What this task involves = Repeat the data word for word. Do not include the pictures.

Data to examine =
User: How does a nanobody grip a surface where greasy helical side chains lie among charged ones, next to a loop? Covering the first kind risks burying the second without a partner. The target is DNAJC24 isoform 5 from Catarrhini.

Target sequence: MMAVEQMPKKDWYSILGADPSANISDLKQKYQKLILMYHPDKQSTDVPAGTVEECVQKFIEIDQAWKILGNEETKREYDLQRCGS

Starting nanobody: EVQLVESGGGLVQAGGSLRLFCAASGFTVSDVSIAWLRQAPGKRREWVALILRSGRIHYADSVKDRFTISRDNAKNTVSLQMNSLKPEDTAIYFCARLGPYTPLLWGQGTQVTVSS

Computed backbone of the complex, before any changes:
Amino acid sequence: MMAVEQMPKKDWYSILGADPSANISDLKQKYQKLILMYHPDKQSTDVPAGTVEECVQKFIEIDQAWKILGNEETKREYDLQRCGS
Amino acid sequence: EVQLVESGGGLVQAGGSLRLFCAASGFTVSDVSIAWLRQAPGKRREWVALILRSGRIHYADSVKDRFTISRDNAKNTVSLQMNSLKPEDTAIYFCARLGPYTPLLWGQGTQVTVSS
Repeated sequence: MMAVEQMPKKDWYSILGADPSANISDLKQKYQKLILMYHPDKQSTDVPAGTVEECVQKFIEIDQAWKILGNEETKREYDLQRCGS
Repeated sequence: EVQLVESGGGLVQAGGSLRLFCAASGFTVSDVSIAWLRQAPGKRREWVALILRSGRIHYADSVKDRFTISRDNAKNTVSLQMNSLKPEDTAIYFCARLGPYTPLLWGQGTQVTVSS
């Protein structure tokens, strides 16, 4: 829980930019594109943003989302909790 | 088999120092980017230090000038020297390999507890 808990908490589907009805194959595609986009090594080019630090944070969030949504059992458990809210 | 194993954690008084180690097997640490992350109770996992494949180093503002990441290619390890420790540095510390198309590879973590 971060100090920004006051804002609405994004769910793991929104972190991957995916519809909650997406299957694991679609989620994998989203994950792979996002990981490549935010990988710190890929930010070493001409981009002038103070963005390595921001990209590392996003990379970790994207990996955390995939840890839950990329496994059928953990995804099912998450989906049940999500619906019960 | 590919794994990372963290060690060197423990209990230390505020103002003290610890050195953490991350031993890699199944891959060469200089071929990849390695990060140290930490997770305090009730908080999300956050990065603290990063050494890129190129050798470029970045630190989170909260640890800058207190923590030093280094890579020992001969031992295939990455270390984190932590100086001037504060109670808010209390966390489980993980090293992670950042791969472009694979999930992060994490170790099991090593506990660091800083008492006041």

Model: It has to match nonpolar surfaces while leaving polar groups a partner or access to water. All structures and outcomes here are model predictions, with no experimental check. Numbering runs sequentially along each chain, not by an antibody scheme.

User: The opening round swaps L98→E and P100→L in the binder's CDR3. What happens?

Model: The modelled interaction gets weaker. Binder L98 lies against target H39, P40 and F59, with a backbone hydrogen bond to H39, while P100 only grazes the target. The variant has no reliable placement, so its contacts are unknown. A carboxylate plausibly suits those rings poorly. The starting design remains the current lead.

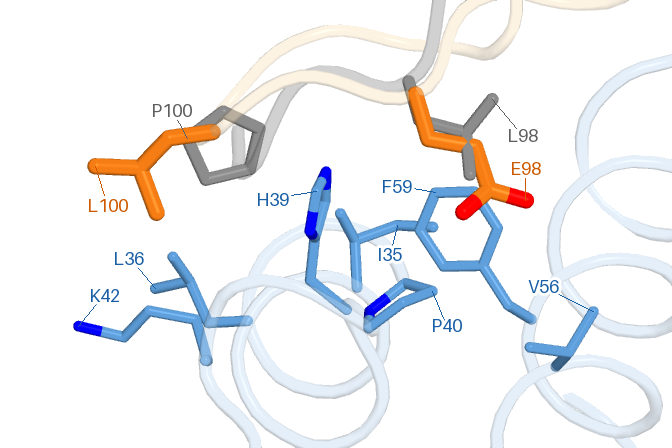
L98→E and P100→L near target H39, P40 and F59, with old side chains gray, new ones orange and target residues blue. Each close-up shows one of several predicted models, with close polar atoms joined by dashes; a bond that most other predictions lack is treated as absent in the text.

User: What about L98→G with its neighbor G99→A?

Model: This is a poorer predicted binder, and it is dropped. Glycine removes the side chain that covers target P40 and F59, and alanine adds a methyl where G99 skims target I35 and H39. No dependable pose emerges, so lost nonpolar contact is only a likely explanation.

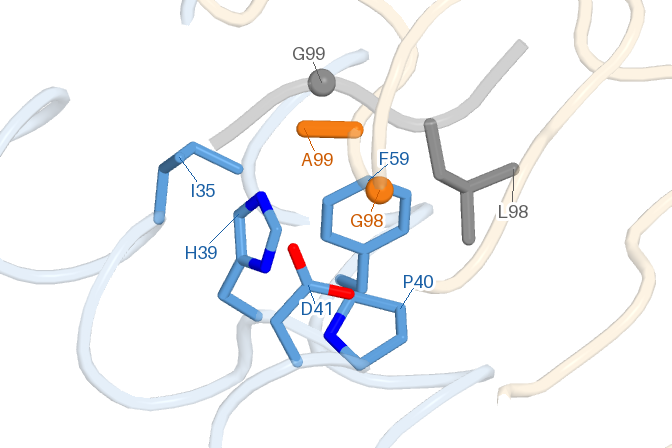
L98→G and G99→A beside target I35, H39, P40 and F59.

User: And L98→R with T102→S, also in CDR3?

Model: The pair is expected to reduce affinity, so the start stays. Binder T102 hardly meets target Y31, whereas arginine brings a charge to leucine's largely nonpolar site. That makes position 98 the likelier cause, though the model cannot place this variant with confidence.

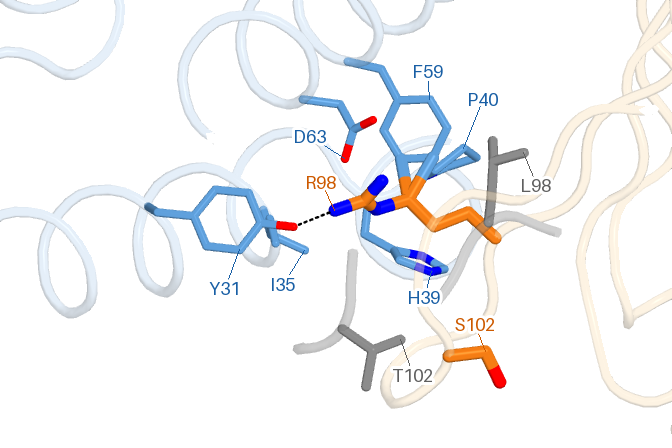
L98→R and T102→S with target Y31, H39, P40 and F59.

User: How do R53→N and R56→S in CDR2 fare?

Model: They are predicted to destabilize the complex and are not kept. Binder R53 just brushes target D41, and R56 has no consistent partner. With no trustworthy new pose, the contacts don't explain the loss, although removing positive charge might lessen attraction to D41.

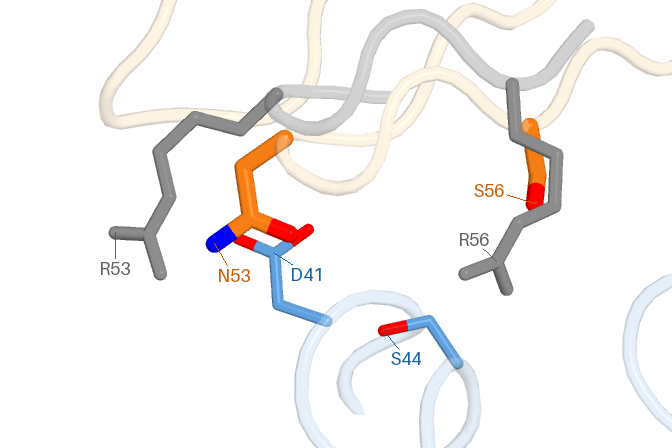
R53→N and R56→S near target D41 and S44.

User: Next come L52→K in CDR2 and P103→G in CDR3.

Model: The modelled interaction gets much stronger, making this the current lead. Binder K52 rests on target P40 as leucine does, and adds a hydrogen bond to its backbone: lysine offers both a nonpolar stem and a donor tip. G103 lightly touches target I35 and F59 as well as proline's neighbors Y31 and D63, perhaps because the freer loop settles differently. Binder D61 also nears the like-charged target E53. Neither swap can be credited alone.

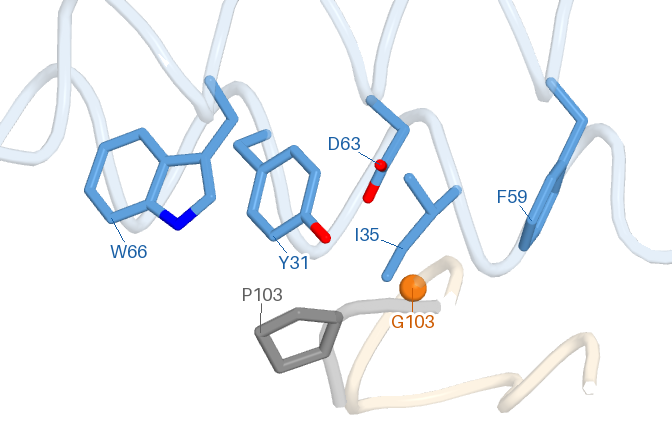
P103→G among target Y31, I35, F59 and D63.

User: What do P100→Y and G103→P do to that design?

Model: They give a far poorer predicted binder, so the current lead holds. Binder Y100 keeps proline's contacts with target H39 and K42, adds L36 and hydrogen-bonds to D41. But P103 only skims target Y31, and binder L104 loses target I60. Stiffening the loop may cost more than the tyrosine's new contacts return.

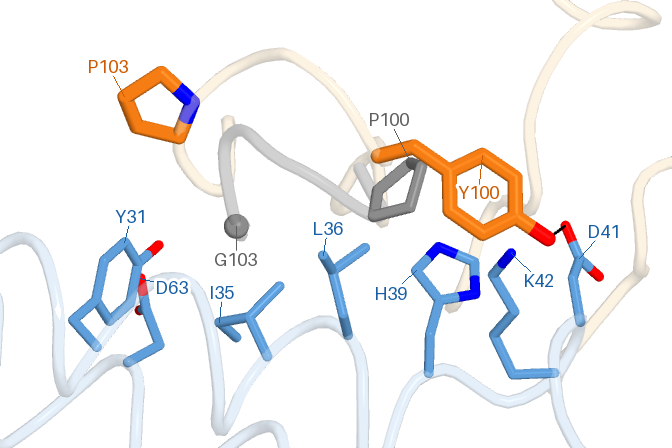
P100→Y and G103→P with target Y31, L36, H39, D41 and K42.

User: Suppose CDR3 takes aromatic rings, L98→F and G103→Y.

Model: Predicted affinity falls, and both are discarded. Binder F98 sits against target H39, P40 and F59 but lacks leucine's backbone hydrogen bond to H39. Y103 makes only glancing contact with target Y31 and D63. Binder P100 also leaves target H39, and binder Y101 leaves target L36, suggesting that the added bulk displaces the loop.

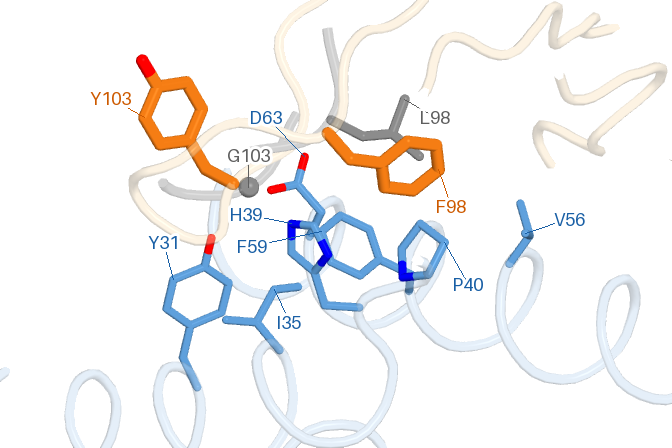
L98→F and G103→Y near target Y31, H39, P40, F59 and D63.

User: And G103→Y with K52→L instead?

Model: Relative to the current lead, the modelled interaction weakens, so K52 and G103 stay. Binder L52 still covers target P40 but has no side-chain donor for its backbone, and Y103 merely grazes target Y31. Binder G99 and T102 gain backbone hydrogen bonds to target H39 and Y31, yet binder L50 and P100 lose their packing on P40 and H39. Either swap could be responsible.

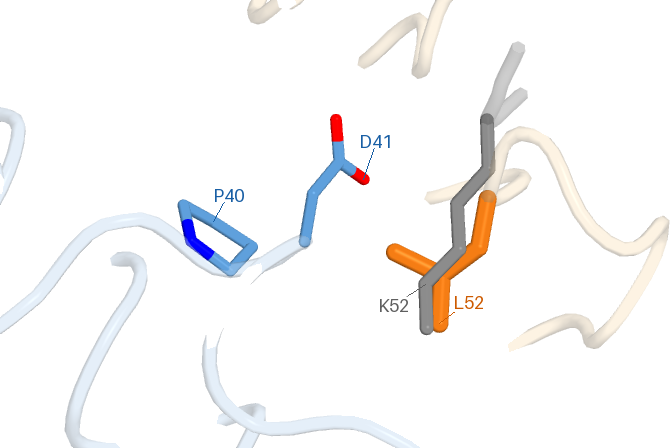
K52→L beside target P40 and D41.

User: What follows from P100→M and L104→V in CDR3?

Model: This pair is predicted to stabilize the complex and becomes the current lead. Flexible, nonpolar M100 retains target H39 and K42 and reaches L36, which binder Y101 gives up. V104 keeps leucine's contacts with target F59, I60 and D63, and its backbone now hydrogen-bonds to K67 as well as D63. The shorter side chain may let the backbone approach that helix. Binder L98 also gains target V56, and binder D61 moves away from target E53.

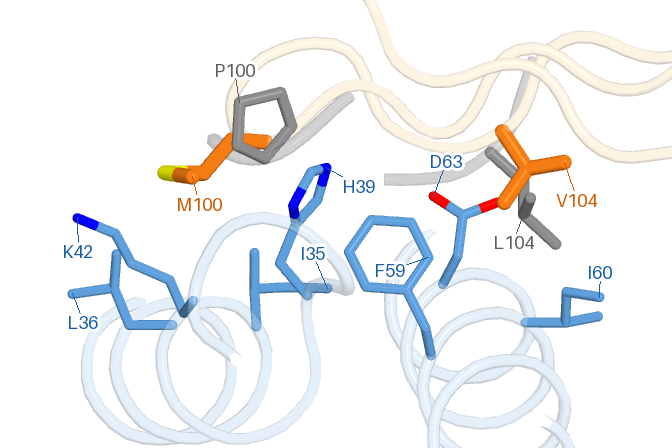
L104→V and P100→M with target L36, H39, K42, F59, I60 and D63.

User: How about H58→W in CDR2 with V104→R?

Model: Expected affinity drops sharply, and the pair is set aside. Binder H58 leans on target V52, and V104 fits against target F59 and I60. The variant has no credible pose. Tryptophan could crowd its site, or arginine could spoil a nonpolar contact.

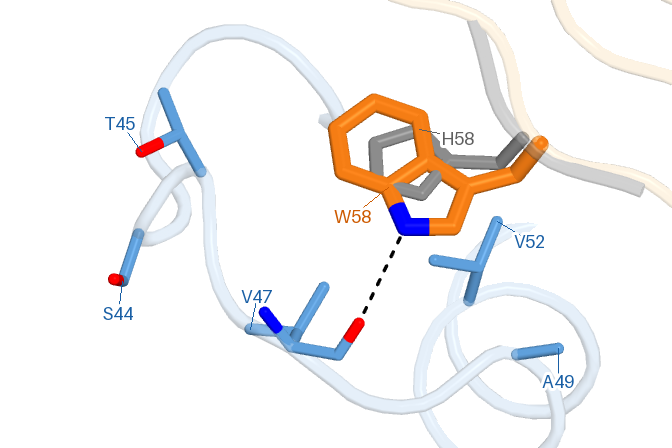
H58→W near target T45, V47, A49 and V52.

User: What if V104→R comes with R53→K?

Result =
User: How does a nanobody grip a surface where greasy helical side chains lie among charged ones, next to a loop? Covering the first kind risks burying the second without a partner. The target is DNAJC24 isoform 5 from Catarrhini.

Target sequence: MMAVEQMPKKDWYSILGADPSANISDLKQKYQKLILMYHPDKQSTDVPAGTVEECVQKFIEIDQAWKILGNEETKREYDLQRCGS

Starting nanobody: EVQLVESGGGLVQAGGSLRLFCAASGFTVSDVSIAWLRQAPGKRREWVALILRSGRIHYADSVKDRFTISRDNAKNTVSLQMNSLKPEDTAIYFCARLGPYTPLLWGQGTQVTVSS

Computed backbone of the complex, before any changes:
Amino acid sequence: MMAVEQMPKKDWYSILGADPSANISDLKQKYQKLILMYHPDKQSTDVPAGTVEECVQKFIEIDQAWKILGNEETKREYDLQRCGS
Amino acid sequence: EVQLVESGGGLVQAGGSLRLFCAASGFTVSDVSIAWLRQAPGKRREWVALILRSGRIHYADSVKDRFTISRDNAKNTVSLQMNSLKPEDTAIYFCARLGPYTPLLWGQGTQVTVSS
Repeated sequence: MMAVEQMPKKDWYSILGADPSANISDLKQKYQKLILMYHPDKQSTDVPAGTVEECVQKFIEIDQAWKILGNEETKREYDLQRCGS
Repeated sequence: EVQLVESGGGLVQAGGSLRLFCAASGFTVSDVSIAWLRQAPGKRREWVALILRSGRIHYADSVKDRFTISRDNAKNTVSLQMNSLKPEDTAIYFCARLGPYTPLLWGQGTQVTVSS
């Protein structure tokens, strides 16, 4: 829980930019594109943003989302909790 | 088999120092980017230090000038020297390999507890 808990908490589907009805194959595609986009090594080019630090944070969030949504059992458990809210 | 194993954690008084180690097997640490992350109770996992494949180093503002990441290619390890420790540095510390198309590879973590 971060100090920004006051804002609405994004769910793991929104972190991957995916519809909650997406299957694991679609989620994998989203994950792979996002990981490549935010990988710190890929930010070493001409981009002038103070963005390595921001990209590392996003990379970790994207990996955390995939840890839950990329496994059928953990995804099912998450989906049940999500619906019960 | 590919794994990372963290060690060197423990209990230390505020103002003290610890050195953490991350031993890699199944891959060469200089071929990849390695990060140290930490997770305090009730908080999300956050990065603290990063050494890129190129050798470029970045630190989170909260640890800058207190923590030093280094890579020992001969031992295939990455270390984190932590100086001037504060109670808010209390966390489980993980090293992670950042791969472009694979999930992060994490170790099991090593506990660091800083008492006041």

Model: It has to match nonpolar surfaces while leaving polar groups a partner or access to water. All structures and outcomes here are model predictions, with no experimental check. Numbering runs sequentially along each chain, not by an antibody scheme.

User: The opening round swaps L98→E and P100→L in the binder's CDR3. What happens?

Model: The modelled interaction gets weaker. Binder L98 lies against target H39, P40 and F59, with a backbone hydrogen bond to H39, while P100 only grazes the target. The variant has no reliable placement, so its contacts are unknown. A carboxylate plausibly suits those rings poorly. The starting design remains the current lead.

L98→E and P100→L near target H39, P40 and F59, with old side chains gray, new ones orange and target residues blue. Each close-up shows one of several predicted models, with close polar atoms joined by dashes; a bond that most other predictions lack is treated as absent in the text.

User: What about L98→G with its neighbor G99→A?

Model: This is a poorer predicted binder, and it is dropped. Glycine removes the side chain that covers target P40 and F59, and alanine adds a methyl where G99 skims target I35 and H39. No dependable pose emerges, so lost nonpolar contact is only a likely explanation.

L98→G and G99→A beside target I35, H39, P40 and F59.

User: And L98→R with T102→S, also in CDR3?

Model: The pair is expected to reduce affinity, so the start stays. Binder T102 hardly meets target Y31, whereas arginine brings a charge to leucine's largely nonpolar site. That makes position 98 the likelier cause, though the model cannot place this variant with confidence.

L98→R and T102→S with target Y31, H39, P40 and F59.

User: How do R53→N and R56→S in CDR2 fare?

Model: They are predicted to destabilize the complex and are not kept. Binder R53 just brushes target D41, and R56 has no consistent partner. With no trustworthy new pose, the contacts don't explain the loss, although removing positive charge might lessen attraction to D41.

R53→N and R56→S near target D41 and S44.

User: Next come L52→K in CDR2 and P103→G in CDR3.

Model: The modelled interaction gets much stronger, making this the current lead. Binder K52 rests on target P40 as leucine does, and adds a hydrogen bond to its backbone: lysine offers both a nonpolar stem and a donor tip. G103 lightly touches target I35 and F59 as well as proline's neighbors Y31 and D63, perhaps because the freer loop settles differently. Binder D61 also nears the like-charged target E53. Neither swap can be credited alone.

P103→G among target Y31, I35, F59 and D63.

User: What do P100→Y and G103→P do to that design?

Model: They give a far poorer predicted binder, so the current lead holds. Binder Y100 keeps proline's contacts with target H39 and K42, adds L36 and hydrogen-bonds to D41. But P103 only skims target Y31, and binder L104 loses target I60. Stiffening the loop may cost more than the tyrosine's new contacts return.

P100→Y and G103→P with target Y31, L36, H39, D41 and K42.

User: Suppose CDR3 takes aromatic rings, L98→F and G103→Y.

Model: Predicted affinity falls, and both are discarded. Binder F98 sits against target H39, P40 and F59 but lacks leucine's backbone hydrogen bond to H39. Y103 makes only glancing contact with target Y31 and D63. Binder P100 also leaves target H39, and binder Y101 leaves target L36, suggesting that the added bulk displaces the loop.

L98→F and G103→Y near target Y31, H39, P40, F59 and D63.

User: And G103→Y with K52→L instead?

Model: Relative to the current lead, the modelled interaction weakens, so K52 and G103 stay. Binder L52 still covers target P40 but has no side-chain donor for its backbone, and Y103 merely grazes target Y31. Binder G99 and T102 gain backbone hydrogen bonds to target H39 and Y31, yet binder L50 and P100 lose their packing on P40 and H39. Either swap could be responsible.

K52→L beside target P40 and D41.

User: What follows from P100→M and L104→V in CDR3?

Model: This pair is predicted to stabilize the complex and becomes the current lead. Flexible, nonpolar M100 retains target H39 and K42 and reaches L36, which binder Y101 gives up. V104 keeps leucine's contacts with target F59, I60 and D63, and its backbone now hydrogen-bonds to K67 as well as D63. The shorter side chain may let the backbone approach that helix. Binder L98 also gains target V56, and binder D61 moves away from target E53.

L104→V and P100→M with target L36, H39, K42, F59, I60 and D63.

User: How about H58→W in CDR2 with V104→R?

Model: Expected affinity drops sharply, and the pair is set aside. Binder H58 leans on target V52, and V104 fits against target F59 and I60. The variant has no credible pose. Tryptophan could crowd its site, or arginine could spoil a nonpolar contact.

H58→W near target T45, V47, A49 and V52.

User: What if V104→R comes with R53→K?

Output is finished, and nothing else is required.